BRIEF>
Scan the lines below and report each one containing "pairing" by copying it.

RECORDS SHOWN>

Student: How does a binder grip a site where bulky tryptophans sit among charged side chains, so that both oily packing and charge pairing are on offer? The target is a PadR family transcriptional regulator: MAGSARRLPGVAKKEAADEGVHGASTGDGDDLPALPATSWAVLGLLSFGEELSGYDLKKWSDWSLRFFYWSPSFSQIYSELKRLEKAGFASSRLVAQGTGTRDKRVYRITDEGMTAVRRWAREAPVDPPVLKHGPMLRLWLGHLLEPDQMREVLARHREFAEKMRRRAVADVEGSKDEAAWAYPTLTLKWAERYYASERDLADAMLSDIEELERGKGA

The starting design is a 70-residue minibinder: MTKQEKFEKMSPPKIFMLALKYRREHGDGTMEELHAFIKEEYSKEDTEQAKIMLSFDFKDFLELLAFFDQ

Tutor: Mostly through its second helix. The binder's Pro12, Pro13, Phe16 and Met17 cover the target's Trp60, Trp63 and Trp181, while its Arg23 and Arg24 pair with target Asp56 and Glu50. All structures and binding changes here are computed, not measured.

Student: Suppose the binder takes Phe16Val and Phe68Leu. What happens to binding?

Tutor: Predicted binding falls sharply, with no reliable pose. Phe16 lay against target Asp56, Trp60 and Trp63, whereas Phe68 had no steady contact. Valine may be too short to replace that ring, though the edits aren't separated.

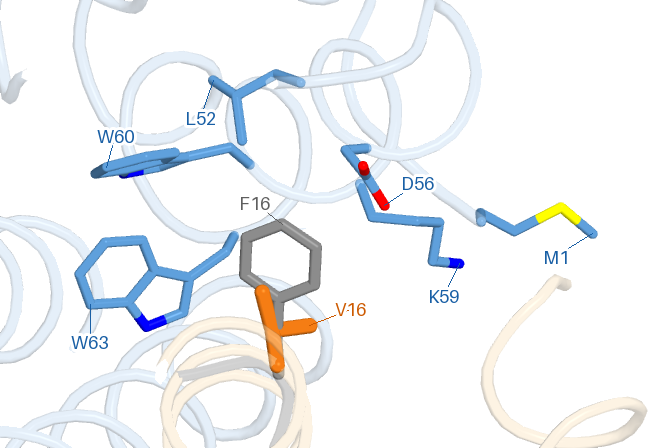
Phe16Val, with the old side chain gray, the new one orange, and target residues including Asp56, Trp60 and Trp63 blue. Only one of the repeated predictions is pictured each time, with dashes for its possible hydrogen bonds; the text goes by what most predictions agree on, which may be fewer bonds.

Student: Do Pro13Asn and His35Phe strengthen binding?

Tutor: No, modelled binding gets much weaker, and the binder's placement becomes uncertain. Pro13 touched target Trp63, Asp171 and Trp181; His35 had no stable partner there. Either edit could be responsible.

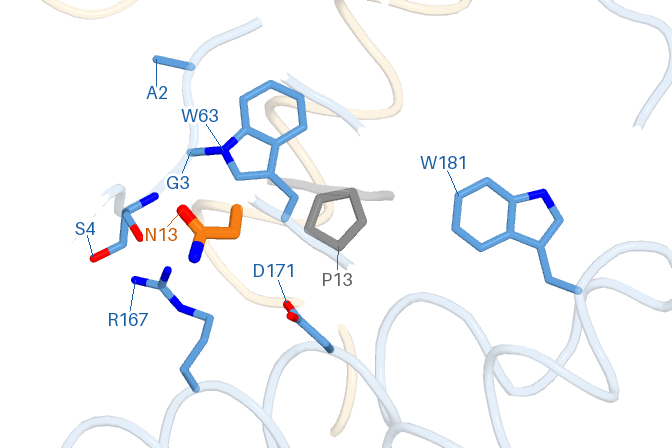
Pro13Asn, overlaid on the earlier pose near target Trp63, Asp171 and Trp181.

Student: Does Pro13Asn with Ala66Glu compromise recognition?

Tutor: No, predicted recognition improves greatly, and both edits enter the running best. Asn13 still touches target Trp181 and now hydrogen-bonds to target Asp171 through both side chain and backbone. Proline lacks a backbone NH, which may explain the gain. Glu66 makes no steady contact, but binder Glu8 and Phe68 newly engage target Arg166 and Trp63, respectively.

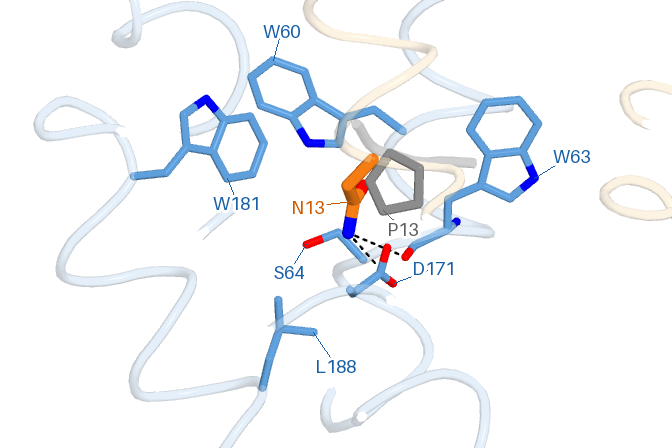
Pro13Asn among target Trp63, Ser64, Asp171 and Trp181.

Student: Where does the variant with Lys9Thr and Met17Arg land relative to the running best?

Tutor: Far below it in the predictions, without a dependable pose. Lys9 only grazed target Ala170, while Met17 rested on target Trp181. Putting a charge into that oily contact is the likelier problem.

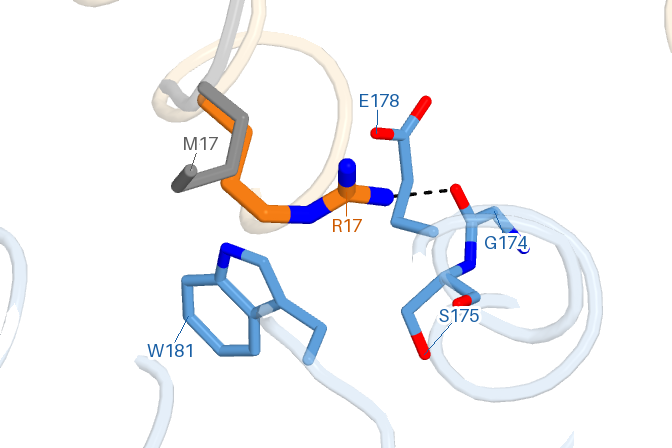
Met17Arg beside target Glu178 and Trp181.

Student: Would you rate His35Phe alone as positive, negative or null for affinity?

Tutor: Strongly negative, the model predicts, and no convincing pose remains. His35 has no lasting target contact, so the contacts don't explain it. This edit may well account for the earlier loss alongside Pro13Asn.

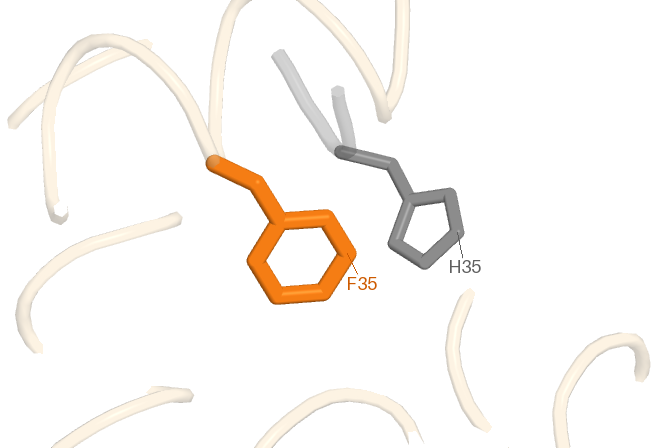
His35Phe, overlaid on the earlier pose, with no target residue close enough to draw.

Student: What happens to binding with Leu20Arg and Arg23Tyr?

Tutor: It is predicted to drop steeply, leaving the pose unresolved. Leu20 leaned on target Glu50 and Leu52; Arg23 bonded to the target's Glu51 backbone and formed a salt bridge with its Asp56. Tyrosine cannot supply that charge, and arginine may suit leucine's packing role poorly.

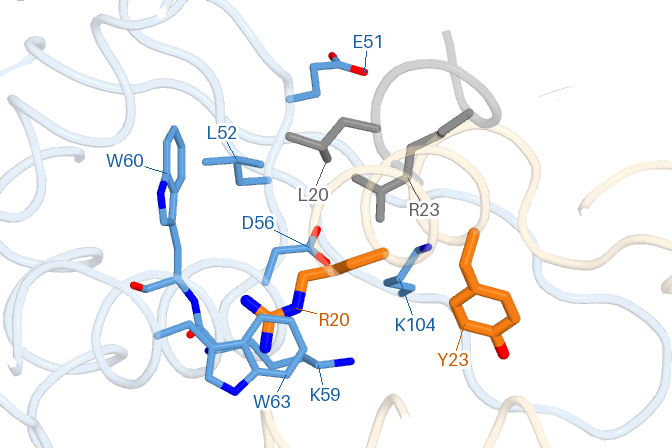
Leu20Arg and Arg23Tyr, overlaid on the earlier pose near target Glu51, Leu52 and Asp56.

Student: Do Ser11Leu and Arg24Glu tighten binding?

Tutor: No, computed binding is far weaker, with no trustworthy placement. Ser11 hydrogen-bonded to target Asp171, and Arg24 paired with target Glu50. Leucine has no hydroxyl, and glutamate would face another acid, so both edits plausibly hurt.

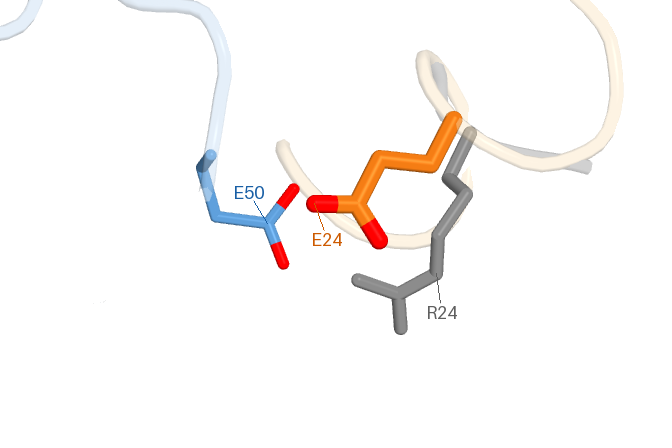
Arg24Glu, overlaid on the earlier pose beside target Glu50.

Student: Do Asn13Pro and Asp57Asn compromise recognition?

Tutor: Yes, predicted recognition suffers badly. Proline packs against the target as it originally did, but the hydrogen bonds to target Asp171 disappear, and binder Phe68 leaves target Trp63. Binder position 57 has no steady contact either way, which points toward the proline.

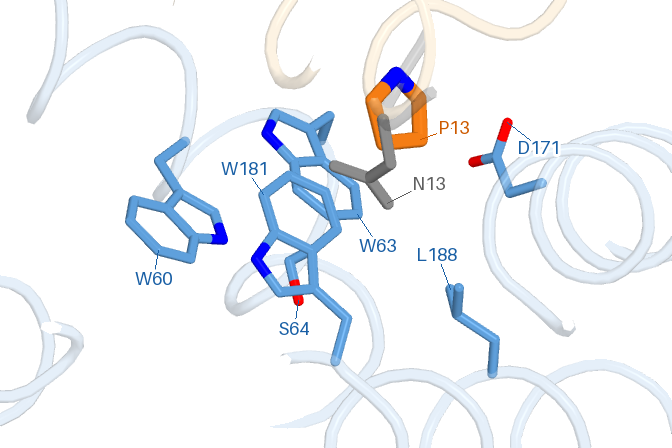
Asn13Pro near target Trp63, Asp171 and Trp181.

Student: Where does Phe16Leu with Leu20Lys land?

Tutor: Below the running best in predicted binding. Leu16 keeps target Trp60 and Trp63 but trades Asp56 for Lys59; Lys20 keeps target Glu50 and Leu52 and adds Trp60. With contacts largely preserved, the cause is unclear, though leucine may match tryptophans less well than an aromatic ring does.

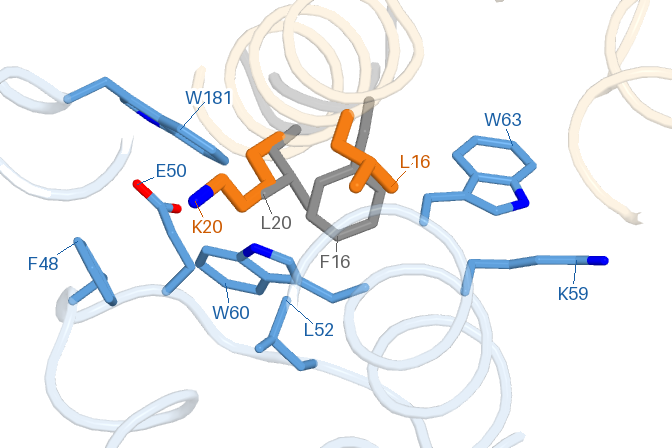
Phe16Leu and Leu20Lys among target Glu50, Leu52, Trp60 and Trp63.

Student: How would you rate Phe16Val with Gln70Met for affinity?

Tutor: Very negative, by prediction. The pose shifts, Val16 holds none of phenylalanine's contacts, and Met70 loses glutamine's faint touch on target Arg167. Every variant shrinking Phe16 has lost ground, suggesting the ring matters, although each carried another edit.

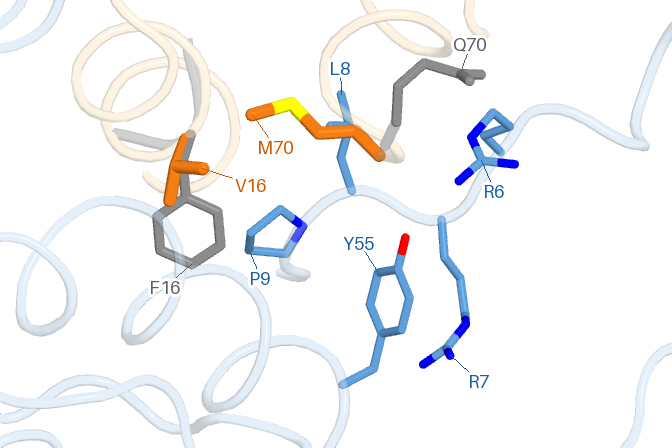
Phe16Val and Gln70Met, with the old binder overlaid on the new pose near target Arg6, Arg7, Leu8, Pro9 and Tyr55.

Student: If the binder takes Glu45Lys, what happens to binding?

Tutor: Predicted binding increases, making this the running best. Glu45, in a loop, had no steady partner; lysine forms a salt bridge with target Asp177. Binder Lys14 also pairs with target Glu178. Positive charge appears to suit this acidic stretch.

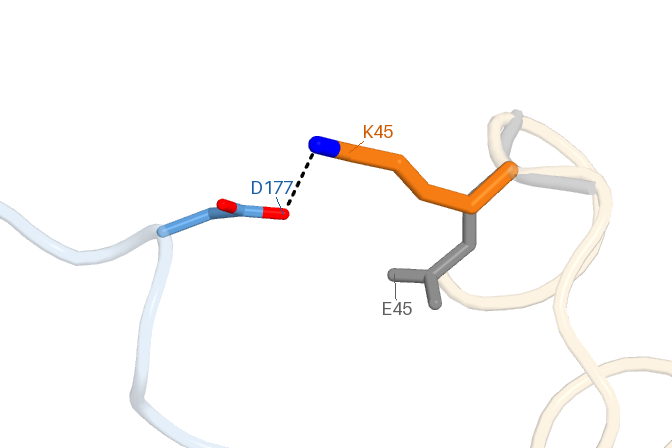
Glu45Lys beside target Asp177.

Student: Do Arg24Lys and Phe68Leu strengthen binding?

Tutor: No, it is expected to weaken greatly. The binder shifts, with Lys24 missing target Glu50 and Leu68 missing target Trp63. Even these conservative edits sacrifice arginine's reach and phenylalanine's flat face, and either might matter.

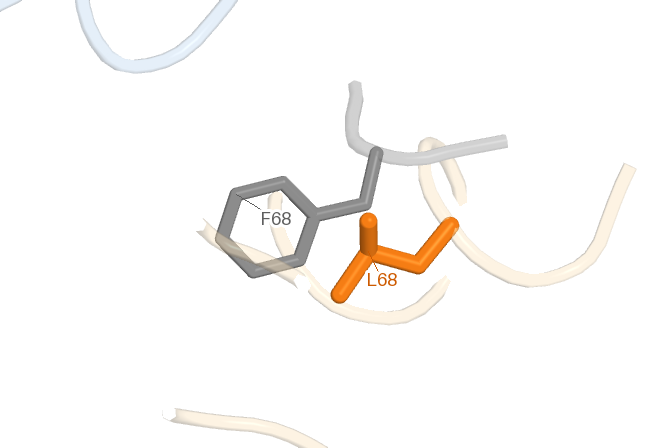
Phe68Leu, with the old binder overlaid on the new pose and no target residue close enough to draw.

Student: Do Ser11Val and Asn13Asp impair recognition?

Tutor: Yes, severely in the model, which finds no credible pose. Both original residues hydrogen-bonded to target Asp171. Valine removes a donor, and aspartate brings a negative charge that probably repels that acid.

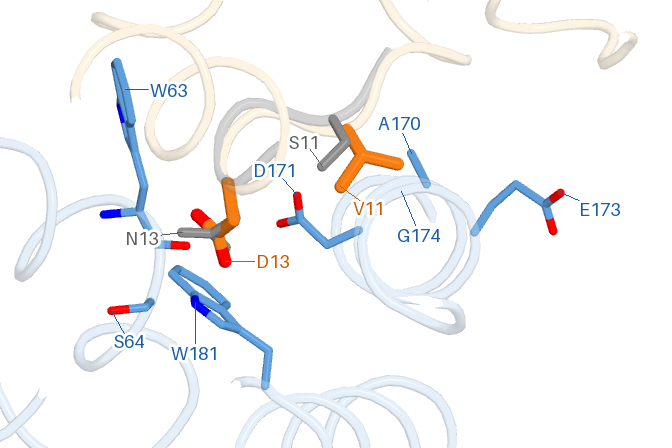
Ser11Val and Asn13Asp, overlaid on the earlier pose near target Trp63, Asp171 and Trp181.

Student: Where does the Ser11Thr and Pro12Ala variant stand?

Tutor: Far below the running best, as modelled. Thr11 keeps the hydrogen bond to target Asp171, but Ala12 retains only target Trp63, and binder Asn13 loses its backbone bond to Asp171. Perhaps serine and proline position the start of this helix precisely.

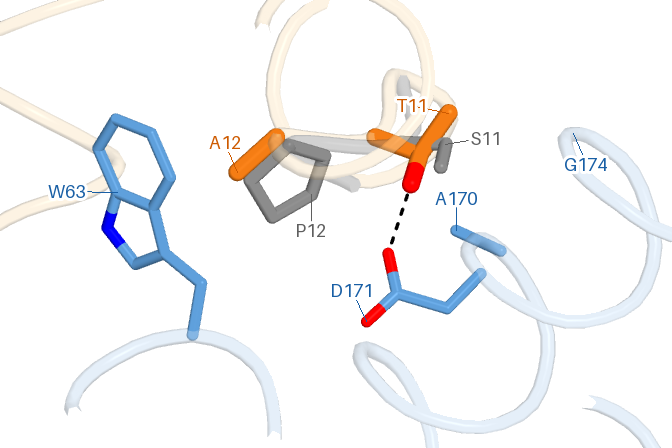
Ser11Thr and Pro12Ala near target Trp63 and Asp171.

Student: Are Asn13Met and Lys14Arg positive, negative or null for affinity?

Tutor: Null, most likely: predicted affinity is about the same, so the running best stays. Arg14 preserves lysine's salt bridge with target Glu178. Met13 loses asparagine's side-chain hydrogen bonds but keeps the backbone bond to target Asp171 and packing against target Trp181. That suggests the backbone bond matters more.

==

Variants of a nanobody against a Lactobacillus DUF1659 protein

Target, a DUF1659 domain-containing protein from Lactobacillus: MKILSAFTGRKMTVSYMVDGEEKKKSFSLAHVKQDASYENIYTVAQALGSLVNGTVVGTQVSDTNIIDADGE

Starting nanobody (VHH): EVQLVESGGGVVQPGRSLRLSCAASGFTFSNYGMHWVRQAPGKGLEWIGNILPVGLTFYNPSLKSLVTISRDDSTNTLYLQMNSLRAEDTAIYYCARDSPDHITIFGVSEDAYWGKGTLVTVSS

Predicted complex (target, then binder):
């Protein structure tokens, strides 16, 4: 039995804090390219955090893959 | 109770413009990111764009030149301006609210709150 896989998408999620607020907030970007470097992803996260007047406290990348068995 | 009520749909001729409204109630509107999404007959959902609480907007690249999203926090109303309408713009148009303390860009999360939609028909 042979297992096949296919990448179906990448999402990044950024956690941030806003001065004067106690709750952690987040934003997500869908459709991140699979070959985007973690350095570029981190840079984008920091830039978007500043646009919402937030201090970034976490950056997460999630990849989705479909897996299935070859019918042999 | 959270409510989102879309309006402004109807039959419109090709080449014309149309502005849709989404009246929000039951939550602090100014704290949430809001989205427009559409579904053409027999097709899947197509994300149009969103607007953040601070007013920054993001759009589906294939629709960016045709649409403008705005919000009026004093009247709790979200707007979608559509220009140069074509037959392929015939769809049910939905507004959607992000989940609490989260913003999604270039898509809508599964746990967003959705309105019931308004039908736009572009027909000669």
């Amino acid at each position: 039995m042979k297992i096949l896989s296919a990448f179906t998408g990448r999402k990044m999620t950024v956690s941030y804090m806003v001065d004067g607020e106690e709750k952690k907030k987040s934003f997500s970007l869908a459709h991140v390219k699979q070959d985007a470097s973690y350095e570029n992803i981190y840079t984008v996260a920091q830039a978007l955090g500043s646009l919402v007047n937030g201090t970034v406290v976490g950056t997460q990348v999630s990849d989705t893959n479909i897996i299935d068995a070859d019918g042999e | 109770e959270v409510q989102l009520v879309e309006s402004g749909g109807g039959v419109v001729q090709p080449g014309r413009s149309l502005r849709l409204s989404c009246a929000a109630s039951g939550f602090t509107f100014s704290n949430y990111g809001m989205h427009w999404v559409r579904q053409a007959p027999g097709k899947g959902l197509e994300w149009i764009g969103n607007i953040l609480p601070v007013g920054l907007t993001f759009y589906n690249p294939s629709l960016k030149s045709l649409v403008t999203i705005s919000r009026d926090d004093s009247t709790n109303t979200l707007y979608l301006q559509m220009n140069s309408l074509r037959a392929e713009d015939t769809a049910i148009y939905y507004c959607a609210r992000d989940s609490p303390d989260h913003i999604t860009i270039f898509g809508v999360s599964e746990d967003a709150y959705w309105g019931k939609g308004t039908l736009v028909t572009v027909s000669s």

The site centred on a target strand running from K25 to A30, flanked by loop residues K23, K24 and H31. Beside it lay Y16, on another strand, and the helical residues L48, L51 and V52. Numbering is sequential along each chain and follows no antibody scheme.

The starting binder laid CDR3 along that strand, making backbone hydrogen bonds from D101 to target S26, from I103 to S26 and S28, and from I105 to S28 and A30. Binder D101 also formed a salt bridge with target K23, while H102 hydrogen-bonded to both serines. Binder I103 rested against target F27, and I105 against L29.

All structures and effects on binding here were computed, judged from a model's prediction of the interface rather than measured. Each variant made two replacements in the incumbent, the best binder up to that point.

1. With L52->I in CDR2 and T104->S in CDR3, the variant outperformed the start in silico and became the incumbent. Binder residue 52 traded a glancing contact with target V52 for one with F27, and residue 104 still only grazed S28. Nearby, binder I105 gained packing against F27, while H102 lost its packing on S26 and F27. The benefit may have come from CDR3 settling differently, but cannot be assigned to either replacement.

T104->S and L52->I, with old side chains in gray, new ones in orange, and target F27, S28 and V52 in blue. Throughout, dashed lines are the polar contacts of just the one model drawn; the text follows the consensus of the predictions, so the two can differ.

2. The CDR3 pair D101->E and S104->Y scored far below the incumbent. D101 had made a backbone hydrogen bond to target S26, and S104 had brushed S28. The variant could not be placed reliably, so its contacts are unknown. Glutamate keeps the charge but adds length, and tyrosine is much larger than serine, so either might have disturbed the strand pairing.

PROBLEM SOLUTION>
Student: How does a binder grip a site where bulky tryptophans sit among charged side chains, so that both oily packing and charge pairing are on offer? The target is a PadR family transcriptional regulator: MAGSARRLPGVAKKEAADEGVHGASTGDGDDLPALPATSWAVLGLLSFGEELSGYDLKKWSDWSLRFFYWSPSFSQIYSELKRLEKAGFASSRLVAQGTGTRDKRVYRITDEGMTAVRRWAREAPVDPPVLKHGPMLRLWLGHLLEPDQMREVLARHREFAEKMRRRAVADVEGSKDEAAWAYPTLTLKWAERYYASERDLADAMLSDIEELERGKGA
2. The CDR3 pair D101->E and S104->Y scored far below the incumbent. D101 had made a backbone hydrogen bond to target S26, and S104 had brushed S28. The variant could not be placed reliably, so its contacts are unknown. Glutamate keeps the charge but adds length, and tyrosine is much larger than serine, so either might have disturbed the strand pairing.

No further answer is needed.